Il est un intervalle qui est un moment suspendu dans le souffle du temps. Il incarne le moment opportun, l’intervalle décisif pour agir. Il est la clé d’une inflexion silencieuse qui permet de faire advenir les choses et le changement. Il passe devant vous en un instant et s’éclipse sans se retourner, que vous ayez saisi sa main ou non. Alors, une impression lancinante advient, surtout si vous ne l’avez pas reconnu, pas compris. Il a le goût d’un rendez-vous manqué ou d’un train que l’on vient de rater. Qui n’a jamais mis en veilleuse dans le secret de son âme des cyclones enfouis à cause de lui ? Le Kairos laisse une aridité, des traces dans les émotions, les regards, les prises de décision car il interfère aussi bien dans notre sillage professionnel que dans la façon d’aimer ou encore dans la façon de se projeter dans la vie.

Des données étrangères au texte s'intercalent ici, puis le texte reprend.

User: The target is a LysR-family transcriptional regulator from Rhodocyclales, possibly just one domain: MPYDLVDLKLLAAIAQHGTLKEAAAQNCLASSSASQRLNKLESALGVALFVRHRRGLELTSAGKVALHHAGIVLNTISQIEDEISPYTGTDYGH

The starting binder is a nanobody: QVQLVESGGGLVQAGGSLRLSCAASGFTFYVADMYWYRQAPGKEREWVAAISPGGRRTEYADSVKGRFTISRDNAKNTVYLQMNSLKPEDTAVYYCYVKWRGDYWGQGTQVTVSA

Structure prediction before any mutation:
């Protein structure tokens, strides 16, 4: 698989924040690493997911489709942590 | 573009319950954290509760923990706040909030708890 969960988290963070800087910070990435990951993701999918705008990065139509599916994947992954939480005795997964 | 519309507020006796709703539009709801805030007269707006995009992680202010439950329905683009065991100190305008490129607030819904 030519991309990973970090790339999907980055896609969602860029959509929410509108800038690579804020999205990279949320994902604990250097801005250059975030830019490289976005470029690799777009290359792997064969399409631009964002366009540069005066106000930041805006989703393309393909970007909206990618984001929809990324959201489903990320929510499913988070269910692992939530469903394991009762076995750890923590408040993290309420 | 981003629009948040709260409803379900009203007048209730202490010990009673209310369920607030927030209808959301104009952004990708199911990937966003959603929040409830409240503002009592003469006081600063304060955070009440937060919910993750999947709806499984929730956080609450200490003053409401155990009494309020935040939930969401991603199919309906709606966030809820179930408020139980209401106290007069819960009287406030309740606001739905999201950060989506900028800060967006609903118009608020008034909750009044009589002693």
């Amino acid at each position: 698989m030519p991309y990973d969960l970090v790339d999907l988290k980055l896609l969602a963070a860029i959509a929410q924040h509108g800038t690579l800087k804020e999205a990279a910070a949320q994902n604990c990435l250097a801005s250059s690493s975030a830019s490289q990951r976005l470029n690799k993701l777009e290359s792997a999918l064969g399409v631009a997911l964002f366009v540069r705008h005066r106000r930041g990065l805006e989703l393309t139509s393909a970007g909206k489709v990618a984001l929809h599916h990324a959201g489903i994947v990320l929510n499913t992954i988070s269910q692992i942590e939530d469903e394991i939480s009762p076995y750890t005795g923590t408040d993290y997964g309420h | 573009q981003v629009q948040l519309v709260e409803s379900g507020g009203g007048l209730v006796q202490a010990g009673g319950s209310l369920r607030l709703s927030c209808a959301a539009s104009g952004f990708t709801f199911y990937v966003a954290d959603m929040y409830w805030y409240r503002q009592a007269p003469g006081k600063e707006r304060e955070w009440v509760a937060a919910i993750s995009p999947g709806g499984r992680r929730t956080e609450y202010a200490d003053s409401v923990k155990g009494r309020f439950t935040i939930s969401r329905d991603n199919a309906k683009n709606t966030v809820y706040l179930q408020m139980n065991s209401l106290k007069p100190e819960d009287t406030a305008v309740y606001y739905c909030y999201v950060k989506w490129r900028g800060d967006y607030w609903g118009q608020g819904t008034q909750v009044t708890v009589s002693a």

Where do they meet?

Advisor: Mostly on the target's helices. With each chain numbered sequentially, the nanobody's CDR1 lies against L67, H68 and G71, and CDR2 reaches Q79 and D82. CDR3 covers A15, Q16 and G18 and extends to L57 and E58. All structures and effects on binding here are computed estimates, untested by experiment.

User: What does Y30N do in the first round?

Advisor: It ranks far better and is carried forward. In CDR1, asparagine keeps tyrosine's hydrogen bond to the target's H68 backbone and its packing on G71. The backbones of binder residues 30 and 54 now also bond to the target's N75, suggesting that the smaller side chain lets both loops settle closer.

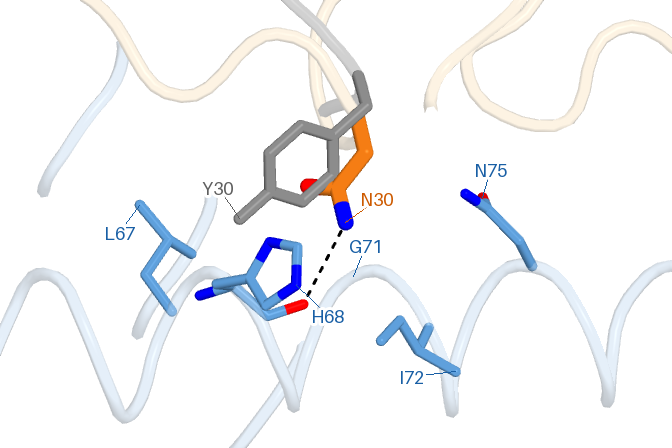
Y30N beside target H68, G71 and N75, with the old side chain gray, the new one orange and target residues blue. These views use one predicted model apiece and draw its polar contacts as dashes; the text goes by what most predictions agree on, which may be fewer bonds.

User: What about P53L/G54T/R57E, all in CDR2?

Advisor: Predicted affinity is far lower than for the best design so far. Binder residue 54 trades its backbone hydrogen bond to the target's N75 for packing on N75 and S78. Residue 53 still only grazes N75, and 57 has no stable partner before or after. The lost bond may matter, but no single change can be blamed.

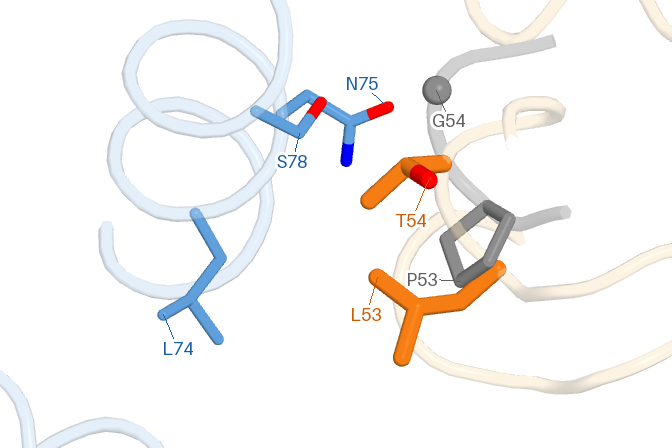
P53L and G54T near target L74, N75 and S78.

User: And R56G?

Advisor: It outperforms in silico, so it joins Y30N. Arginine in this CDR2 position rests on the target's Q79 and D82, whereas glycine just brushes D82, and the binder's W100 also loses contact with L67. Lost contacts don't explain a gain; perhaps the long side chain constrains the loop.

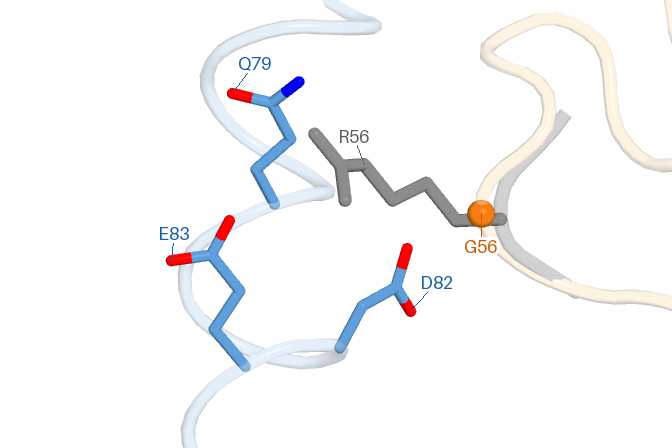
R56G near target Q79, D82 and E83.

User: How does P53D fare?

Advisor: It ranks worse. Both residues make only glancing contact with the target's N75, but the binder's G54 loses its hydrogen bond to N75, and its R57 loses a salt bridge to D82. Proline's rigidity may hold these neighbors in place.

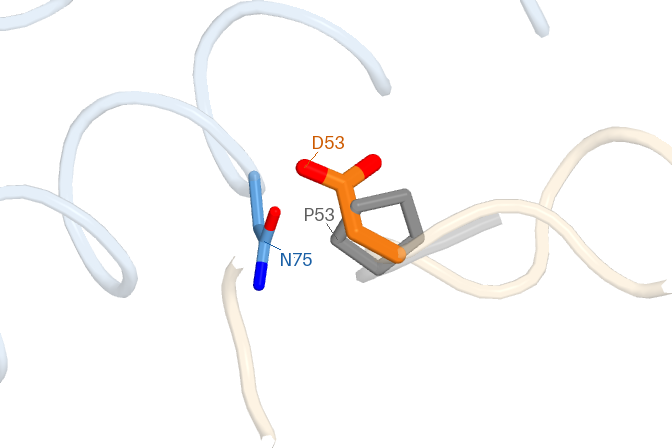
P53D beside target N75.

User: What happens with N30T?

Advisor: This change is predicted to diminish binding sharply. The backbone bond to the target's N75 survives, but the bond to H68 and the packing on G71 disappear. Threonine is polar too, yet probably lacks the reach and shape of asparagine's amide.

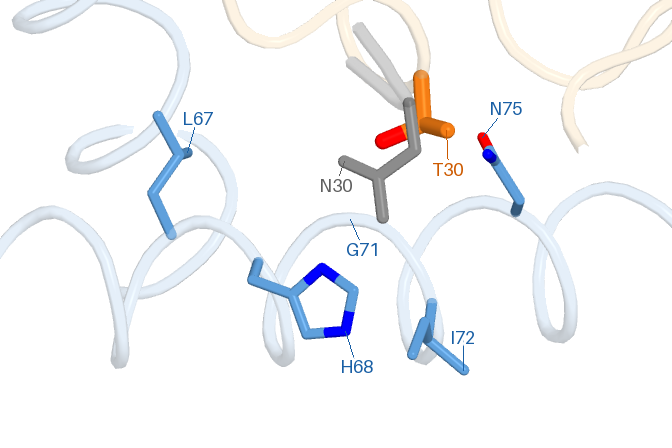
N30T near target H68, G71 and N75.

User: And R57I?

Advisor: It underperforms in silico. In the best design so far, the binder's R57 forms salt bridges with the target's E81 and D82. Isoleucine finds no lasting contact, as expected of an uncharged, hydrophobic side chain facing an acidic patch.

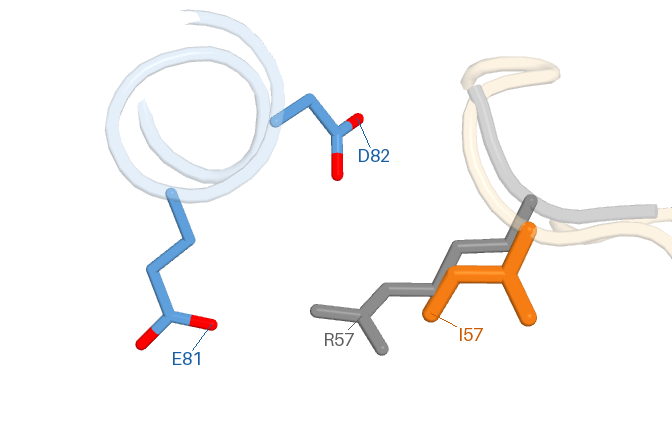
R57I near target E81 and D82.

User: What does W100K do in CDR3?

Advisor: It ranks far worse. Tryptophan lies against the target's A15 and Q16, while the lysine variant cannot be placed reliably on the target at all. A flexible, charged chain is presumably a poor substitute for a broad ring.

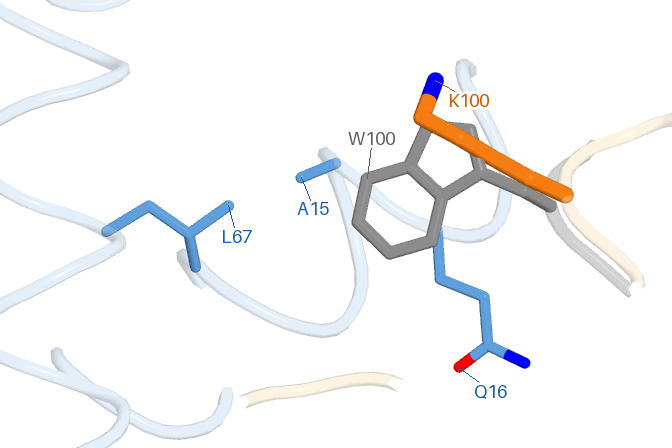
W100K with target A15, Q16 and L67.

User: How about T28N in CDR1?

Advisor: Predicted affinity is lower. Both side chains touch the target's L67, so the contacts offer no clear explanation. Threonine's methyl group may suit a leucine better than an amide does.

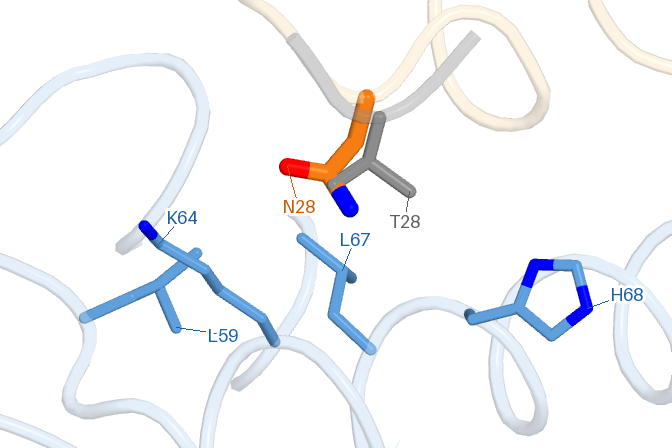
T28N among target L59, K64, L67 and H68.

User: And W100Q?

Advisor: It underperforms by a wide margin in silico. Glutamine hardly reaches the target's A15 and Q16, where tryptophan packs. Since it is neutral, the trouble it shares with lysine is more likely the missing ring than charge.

La mythologie grecque a donné un nom à ce temps précieux : Kairos. Il est celui du moment parfait, celui où l’instant devient primordial. Il surgit entre deux phénomènes : l’action et l’impact dans un seul instant. C’est une porte qui s’ouvre et se referme. Il laisse entrevoir la possibilité de faire éclore l’opportunité heureuse. Il invite à agir, à saisir le moment pour ne pas laisser filer un bout de destin possible. Mais souvent, le Kairos nous échappe, comme un rêve fugace, parce qu’il réclame une décision dans une immersion du temps hors contrôle. Et nos peurs, souvent structurelles, nos barrières émotionnelles, nos doutes, viennent alors étouffer cette impulsion, comme des murs invisibles qui empêchent l’élan de se déployer. Nous pensons que ce n’est pas ou plus le bon moment, par pudeur, prudence ou raison, et dans cette retenue, nous nous enfermons dans une douleur plus profonde encore. Par son intuition impulsive, l’enfant le sait depuis toujours… et par sa prudence acérée, l’adulte l’oublie. Dans ce temps happé par l’éphémère, je nous souhaite de savoir reconnaître et saisir les battements du divin Kairos.